■ DATA
[Start of Attachment]

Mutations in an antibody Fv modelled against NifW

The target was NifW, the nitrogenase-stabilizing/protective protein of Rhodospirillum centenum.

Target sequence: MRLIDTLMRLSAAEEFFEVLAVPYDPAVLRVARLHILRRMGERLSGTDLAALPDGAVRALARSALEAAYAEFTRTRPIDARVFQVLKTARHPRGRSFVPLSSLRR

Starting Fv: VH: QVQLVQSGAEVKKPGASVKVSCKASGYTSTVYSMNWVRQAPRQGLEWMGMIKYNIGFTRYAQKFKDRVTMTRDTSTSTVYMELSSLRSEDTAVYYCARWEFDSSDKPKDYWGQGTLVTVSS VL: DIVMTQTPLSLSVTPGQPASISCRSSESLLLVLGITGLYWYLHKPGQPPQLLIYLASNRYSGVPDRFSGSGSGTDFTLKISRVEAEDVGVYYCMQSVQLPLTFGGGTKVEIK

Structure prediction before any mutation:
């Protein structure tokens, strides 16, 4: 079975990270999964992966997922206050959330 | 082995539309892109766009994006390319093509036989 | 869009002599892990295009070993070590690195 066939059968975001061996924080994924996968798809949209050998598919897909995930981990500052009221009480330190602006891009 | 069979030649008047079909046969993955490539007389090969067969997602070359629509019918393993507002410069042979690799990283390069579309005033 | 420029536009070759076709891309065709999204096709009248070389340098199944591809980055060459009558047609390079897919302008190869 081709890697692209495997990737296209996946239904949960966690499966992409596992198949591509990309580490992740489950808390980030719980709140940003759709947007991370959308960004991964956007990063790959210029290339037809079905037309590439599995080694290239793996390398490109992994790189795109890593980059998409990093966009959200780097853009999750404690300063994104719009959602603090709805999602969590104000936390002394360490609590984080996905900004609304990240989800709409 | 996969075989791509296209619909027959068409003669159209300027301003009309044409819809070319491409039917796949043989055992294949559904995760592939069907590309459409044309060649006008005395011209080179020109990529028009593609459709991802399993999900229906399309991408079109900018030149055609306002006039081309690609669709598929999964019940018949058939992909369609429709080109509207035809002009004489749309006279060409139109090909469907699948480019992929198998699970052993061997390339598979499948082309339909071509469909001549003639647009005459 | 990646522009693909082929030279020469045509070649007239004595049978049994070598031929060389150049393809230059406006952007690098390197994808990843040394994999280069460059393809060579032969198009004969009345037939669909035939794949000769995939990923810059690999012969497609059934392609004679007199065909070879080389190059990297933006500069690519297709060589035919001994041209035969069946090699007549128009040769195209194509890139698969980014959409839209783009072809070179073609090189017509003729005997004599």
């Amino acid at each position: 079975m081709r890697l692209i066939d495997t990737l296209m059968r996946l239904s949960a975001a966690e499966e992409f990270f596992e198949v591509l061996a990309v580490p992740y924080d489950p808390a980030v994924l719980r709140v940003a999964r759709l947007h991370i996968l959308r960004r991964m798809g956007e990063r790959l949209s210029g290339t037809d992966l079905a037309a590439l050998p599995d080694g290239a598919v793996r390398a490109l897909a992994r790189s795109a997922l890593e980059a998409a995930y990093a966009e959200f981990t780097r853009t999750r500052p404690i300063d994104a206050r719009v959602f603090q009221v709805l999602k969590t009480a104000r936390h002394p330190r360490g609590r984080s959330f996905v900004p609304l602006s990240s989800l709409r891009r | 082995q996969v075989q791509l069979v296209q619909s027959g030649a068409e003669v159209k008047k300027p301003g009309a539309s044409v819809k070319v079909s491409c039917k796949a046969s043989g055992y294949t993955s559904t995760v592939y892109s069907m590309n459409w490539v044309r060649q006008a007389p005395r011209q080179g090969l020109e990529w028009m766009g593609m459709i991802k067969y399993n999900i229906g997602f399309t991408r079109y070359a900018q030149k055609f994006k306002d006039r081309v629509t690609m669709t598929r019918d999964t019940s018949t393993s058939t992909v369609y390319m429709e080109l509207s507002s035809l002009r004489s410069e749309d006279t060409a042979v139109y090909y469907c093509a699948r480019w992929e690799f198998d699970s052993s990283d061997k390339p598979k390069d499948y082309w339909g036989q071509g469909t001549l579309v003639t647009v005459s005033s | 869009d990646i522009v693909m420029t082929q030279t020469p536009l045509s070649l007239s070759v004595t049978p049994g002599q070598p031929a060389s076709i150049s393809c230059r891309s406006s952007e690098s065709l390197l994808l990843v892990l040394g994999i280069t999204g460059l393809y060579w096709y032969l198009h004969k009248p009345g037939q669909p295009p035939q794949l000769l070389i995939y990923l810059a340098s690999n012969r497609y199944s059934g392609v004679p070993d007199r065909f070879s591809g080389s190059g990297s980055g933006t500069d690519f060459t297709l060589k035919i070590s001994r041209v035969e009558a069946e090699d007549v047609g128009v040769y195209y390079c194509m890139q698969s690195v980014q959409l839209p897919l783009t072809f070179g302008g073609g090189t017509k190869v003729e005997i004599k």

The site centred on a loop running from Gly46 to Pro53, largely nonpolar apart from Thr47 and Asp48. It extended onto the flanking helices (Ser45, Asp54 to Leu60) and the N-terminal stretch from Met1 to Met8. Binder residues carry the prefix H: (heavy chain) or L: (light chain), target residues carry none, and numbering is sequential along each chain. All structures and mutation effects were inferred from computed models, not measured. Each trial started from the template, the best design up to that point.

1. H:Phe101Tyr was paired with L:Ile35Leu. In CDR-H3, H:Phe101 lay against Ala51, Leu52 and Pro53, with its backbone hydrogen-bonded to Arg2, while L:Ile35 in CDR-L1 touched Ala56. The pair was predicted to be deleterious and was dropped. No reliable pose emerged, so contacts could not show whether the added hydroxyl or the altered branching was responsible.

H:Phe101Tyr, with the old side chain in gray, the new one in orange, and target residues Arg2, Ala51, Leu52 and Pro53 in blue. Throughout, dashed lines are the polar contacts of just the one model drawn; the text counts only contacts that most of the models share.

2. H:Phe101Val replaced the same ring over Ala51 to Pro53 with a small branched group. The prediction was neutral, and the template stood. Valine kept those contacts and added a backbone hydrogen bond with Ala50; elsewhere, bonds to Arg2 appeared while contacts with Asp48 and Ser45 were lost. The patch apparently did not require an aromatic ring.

[End of Attachment]

■ PROBLEM
Scan the records for the word "added" and copy every line where it is found.

■ OUTPUT
1. H:Phe101Tyr was paired with L:Ile35Leu. In CDR-H3, H:Phe101 lay against Ala51, Leu52 and Pro53, with its backbone hydrogen-bonded to Arg2, while L:Ile35 in CDR-L1 touched Ala56. The pair was predicted to be deleterious and was dropped. No reliable pose emerged, so contacts could not show whether the added hydroxyl or the altered branching was responsible.
2. H:Phe101Val replaced the same ring over Ala51 to Pro53 with a small branched group. The prediction was neutral, and the template stood. Valine kept those contacts and added a backbone hydrogen bond with Ala50; elsewhere, bonds to Arg2 appeared while contacts with Asp48 and Ser45 were lost. The patch apparently did not require an aromatic ring.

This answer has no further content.